Tijdens de verdere reis kwamen er nog wat klachtjes bij: zo lekte de wagen vrijwel alle vloeistoffen, buiten de reeds genoemde benzine: koelvloeistof, olie en ruitenwisservloeistof. Ik durfde met de wagen niet harder dan 140 km per uur te rijden, bang om van de weg te dansen. Verder trok de wagen bij hard remmen onbehoorlijk naar rechts, en liep hij na het starten eerst een tijdje op vijf cilinders. Ook brak, bij het zoveelste openen van de voorklep, de motorkaphandle af. Ik moet zeggen dat toen ik op mijn knietjes in de auto lag om dat ding weer provisorisch te monteren, ik een behoorlijk dalmoment had: ik was in staat om de auto tegen de eerste de beste vangrail te rijden.

Toen we terugkwamen van vakantie (en achteraf gezien denk ik wel eens, hoe is het mogelijk dat we veilig thuisgekomen zijn?), werd de wagen dan ook direct bij Henk afgeleverd, met een zeer uitgebreide klachtenlijst. De wagen moest technisch gezien volledig opnieuw worden opgebouwd. Dit betekende onder meer het volgende: er ging een nieuw blok in (nieuw uit krat!), er gingen nieuwe veren, schokbrekers en banden op, er werd een torsiestabilisator achter gemonteerd, alle rubbers uit de wielophanging werden vervangen, de radiateur werd vervangen, de startmotor, de benzinepomp, de tank, de koppelingsplaten, de wiellagers, het subframe, de remmen, de remleidingen, enz. enz. Ook heb ik nu een moderne radio in de auto gehangen. Dit alles leverde een rekening op die hoger was dan de totale aanschaf van de auto.

Maar, en daarmee kom ik terug op mijn opmerking bij het begin van dit verhaal, dit alles had eigenlijk direct moeten gebeuren. Ik heb hiervan geleerd dat de techniek veel belangrijker is dan alle koplampwissers en andere rotzooi die je aan een auto hangt (hoewel?), en dat het op orde brengen van de techniek veel geld kost. Wanneer je een klassieke auto koopt die een onbekende historie heeft en waarvoor je heel erg weinig betaalt, moet je er rekening mee houden dat je enkele tienduizenden guldens moet investeren. Anders moet je er niet aan beginnen.

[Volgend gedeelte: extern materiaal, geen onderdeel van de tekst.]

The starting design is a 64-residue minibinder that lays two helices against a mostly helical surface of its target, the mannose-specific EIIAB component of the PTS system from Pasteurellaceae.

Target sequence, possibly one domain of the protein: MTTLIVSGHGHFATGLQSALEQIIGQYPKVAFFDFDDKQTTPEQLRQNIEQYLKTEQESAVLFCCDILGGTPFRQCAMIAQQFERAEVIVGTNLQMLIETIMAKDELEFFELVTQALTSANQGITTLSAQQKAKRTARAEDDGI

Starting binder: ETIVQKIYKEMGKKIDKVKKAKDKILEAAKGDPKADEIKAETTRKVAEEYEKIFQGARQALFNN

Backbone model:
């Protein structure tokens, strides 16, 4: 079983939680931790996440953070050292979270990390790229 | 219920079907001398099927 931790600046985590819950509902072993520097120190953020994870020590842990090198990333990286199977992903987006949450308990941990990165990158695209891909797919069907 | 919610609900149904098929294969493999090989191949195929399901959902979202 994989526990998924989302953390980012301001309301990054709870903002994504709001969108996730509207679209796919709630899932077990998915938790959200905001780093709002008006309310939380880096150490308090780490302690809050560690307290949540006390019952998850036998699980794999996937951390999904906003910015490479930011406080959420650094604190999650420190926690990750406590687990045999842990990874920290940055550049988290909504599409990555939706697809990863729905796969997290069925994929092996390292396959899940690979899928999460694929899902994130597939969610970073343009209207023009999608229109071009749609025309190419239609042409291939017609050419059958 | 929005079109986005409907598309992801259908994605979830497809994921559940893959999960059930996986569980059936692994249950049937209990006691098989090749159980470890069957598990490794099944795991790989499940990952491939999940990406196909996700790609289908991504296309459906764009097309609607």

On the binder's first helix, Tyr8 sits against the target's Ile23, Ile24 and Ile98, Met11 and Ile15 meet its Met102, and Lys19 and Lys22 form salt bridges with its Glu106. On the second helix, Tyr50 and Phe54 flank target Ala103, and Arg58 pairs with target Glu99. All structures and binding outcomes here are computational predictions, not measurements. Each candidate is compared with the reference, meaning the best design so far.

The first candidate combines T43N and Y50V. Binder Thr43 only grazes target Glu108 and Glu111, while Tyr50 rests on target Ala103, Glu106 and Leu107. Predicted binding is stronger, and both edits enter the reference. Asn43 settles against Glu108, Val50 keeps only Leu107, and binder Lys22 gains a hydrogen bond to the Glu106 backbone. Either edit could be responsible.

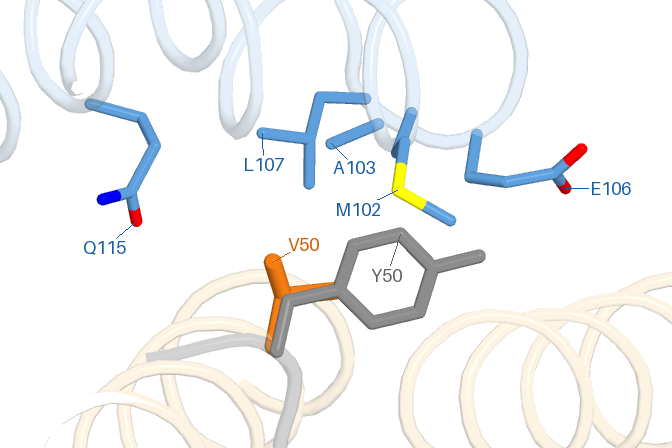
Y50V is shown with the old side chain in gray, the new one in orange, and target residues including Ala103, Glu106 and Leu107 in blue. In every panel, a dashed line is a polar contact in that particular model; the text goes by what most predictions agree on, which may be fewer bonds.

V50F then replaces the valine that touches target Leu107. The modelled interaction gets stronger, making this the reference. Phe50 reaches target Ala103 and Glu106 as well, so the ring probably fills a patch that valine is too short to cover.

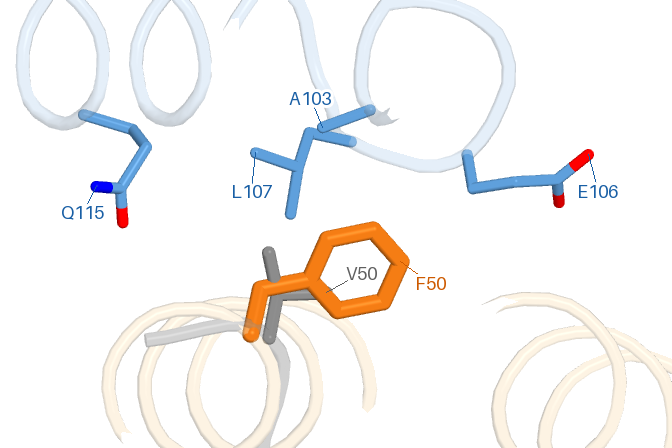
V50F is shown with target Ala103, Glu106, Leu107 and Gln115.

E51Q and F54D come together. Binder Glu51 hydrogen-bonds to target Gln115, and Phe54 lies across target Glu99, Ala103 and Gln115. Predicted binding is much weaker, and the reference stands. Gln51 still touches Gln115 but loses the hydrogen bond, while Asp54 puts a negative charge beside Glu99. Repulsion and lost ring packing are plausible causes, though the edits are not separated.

Ik wil dit verhaal niet te negatief afsluiten. Na alle herstelwerkzaamheden loopt de wagen als het spreekwoordelijke beest. Ik ben sinds die eerste reis al weer enkele keren met de auto op vakantie geweest, en dat ging vrijwel perfect. Zo was er die keer dat bij 190 km per uur het embleem voor er af vloog….Maar dat is weer een ander verhaal.